Source: Jon Hemmerdinger, FlightGlobal

Boeing insists its primarily goals include achieving certification of its 737 Max 7 and 737 Max 10 (above)

A 29 September report in The Wall Street Journal said Boeing had made “a shift” in that regard, citing as evidence chief executive Kelly Ortberg having met this year in the UK with Rolls-Royce executives who pitched him on a new engine for a future narrowbody jet.

A few days later, citing “misleading media reports”, Boeing said it will only move forward with such a project when the company, technology and market are ready.

Malave now insists none of those requirements have yet been met nor are likely to be soon.

“We are a ways off from that,” he says.

“That doesn’t mean that we don’t invest in technology development… You just don’t put your head in the sand and not invest in technology, talk to suppliers and think about what next-generation technologies can be,” he adds. “But that in no way means that we’re ready to embark in any way on a new platform. That’s a ways out.”

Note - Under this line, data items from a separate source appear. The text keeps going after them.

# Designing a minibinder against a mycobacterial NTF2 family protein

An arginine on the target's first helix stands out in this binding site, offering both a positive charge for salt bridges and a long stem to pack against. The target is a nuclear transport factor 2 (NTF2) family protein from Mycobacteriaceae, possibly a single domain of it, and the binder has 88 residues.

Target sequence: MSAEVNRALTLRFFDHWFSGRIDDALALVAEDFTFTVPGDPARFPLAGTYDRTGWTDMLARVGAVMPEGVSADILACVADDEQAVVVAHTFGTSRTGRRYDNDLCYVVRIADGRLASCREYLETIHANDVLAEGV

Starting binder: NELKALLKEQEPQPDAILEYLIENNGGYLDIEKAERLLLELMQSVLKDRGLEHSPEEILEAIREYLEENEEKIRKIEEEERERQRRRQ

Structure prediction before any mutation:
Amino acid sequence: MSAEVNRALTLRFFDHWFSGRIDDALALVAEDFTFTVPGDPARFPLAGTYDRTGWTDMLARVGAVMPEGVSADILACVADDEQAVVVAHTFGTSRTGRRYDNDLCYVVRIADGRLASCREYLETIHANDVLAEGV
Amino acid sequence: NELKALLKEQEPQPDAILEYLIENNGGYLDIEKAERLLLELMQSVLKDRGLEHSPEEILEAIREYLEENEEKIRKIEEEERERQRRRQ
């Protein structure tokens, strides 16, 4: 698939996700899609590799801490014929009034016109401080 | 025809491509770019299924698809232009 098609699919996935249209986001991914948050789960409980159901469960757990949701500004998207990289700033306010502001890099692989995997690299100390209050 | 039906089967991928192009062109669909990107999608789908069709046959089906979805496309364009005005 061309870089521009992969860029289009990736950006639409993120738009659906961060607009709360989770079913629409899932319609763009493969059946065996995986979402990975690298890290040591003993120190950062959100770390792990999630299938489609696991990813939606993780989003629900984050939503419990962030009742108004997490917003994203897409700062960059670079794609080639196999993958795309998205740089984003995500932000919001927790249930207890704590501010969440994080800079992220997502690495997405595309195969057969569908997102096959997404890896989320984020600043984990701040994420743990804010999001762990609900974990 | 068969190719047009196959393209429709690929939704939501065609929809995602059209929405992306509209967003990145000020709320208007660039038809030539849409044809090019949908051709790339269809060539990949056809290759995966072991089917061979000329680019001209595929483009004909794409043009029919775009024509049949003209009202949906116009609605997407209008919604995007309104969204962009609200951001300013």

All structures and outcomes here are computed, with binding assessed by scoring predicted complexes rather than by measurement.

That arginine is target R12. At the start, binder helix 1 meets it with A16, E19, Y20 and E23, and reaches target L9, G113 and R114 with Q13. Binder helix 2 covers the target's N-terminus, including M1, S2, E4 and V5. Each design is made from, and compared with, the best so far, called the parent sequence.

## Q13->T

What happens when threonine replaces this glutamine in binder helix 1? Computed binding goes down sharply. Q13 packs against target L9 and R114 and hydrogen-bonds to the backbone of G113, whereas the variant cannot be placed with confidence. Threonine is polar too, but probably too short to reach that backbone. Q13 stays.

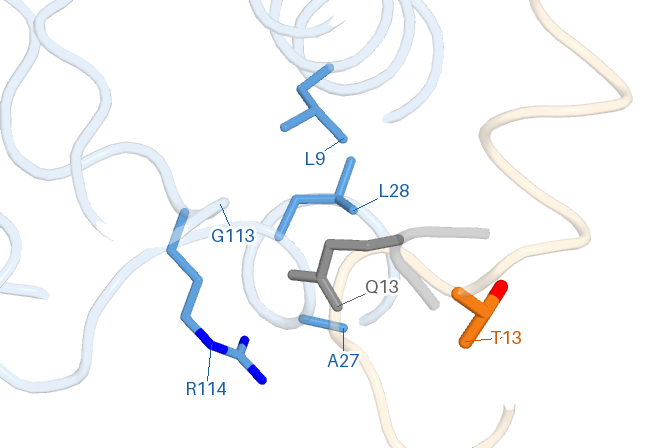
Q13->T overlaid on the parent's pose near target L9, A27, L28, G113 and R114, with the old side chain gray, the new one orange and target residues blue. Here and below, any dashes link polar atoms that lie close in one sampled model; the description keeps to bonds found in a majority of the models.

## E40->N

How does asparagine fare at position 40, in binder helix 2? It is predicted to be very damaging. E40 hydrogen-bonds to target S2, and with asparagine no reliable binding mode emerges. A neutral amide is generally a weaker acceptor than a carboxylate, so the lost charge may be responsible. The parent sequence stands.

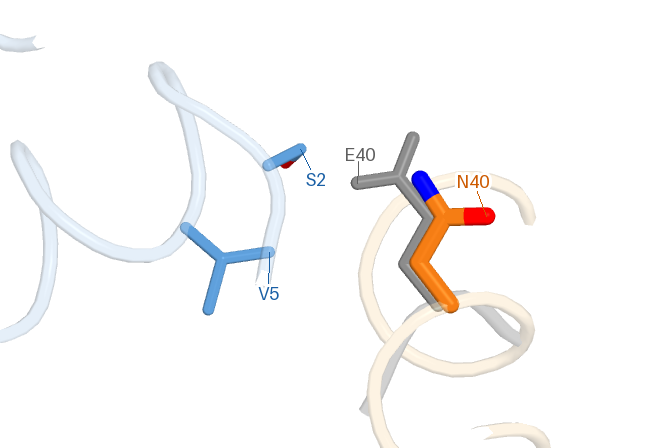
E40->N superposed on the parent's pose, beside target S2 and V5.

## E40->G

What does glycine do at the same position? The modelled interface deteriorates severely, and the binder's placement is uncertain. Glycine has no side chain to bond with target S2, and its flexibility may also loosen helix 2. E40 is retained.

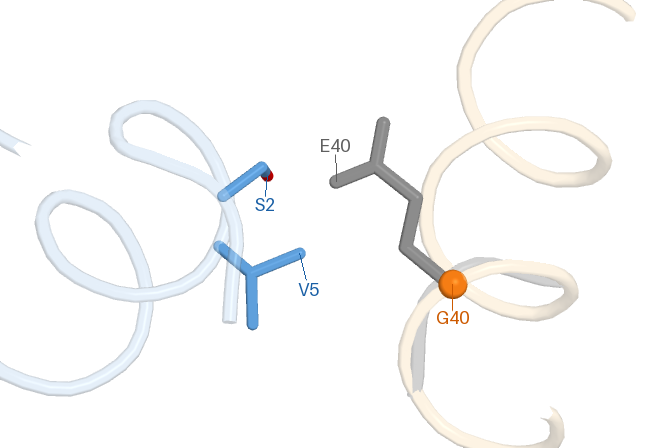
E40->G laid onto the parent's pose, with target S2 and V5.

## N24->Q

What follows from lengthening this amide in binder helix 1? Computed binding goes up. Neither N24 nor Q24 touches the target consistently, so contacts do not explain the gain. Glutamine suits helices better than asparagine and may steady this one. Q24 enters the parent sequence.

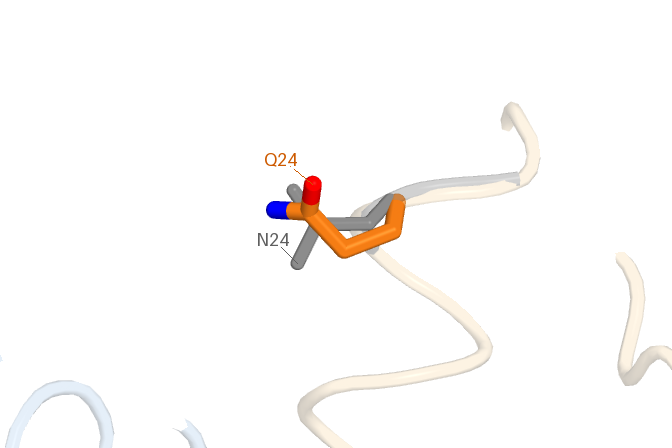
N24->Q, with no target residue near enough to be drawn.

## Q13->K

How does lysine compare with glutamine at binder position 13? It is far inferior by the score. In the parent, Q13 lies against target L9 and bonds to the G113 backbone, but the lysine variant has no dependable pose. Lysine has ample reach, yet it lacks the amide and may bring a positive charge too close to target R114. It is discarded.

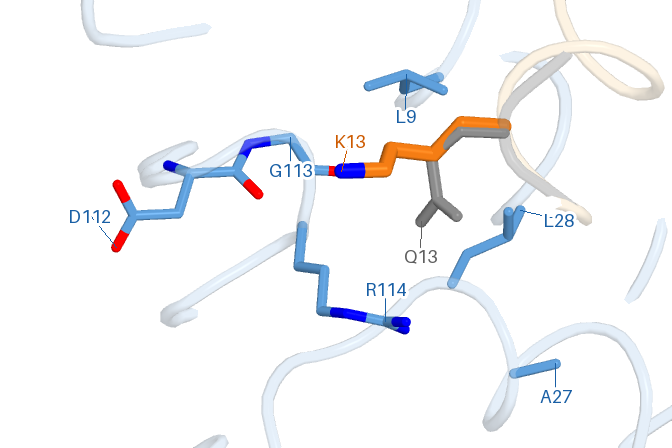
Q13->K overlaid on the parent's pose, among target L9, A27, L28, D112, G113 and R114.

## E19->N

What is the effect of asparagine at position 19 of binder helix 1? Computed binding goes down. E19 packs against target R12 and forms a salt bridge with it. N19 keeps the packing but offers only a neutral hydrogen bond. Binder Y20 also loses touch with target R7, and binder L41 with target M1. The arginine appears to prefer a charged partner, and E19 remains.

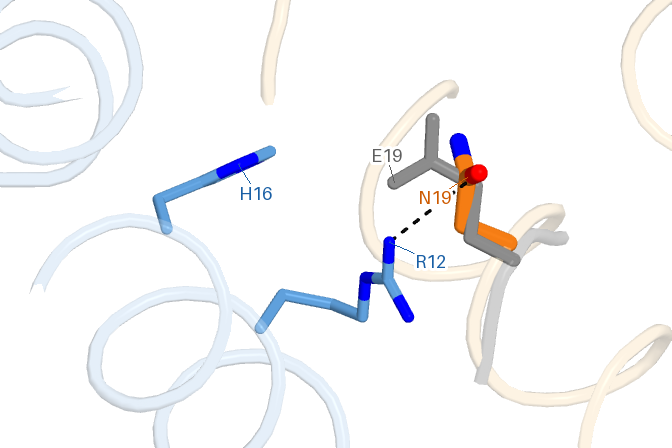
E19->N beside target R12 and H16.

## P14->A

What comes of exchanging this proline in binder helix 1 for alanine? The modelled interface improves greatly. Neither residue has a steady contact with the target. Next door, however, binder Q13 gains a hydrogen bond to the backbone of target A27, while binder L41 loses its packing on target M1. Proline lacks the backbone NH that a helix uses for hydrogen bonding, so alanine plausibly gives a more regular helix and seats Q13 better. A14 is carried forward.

Also, in September, Boeing chief executive Kelly Ortberg said Boeing will not likely launch a development programme until the Federal Aviation Administration streamlines its certification processes. Boeing is working through a 777-9 certification effort long delayed due partly to tighter FAA oversight.

Asked last month about efforts to ease certification challenges, FAA administrator Bryan Bedford said, “Everybody’s looking for streamlining on certification… We have analog certification and we need to go to digital certification”.

“We are working on it,” Bedford added.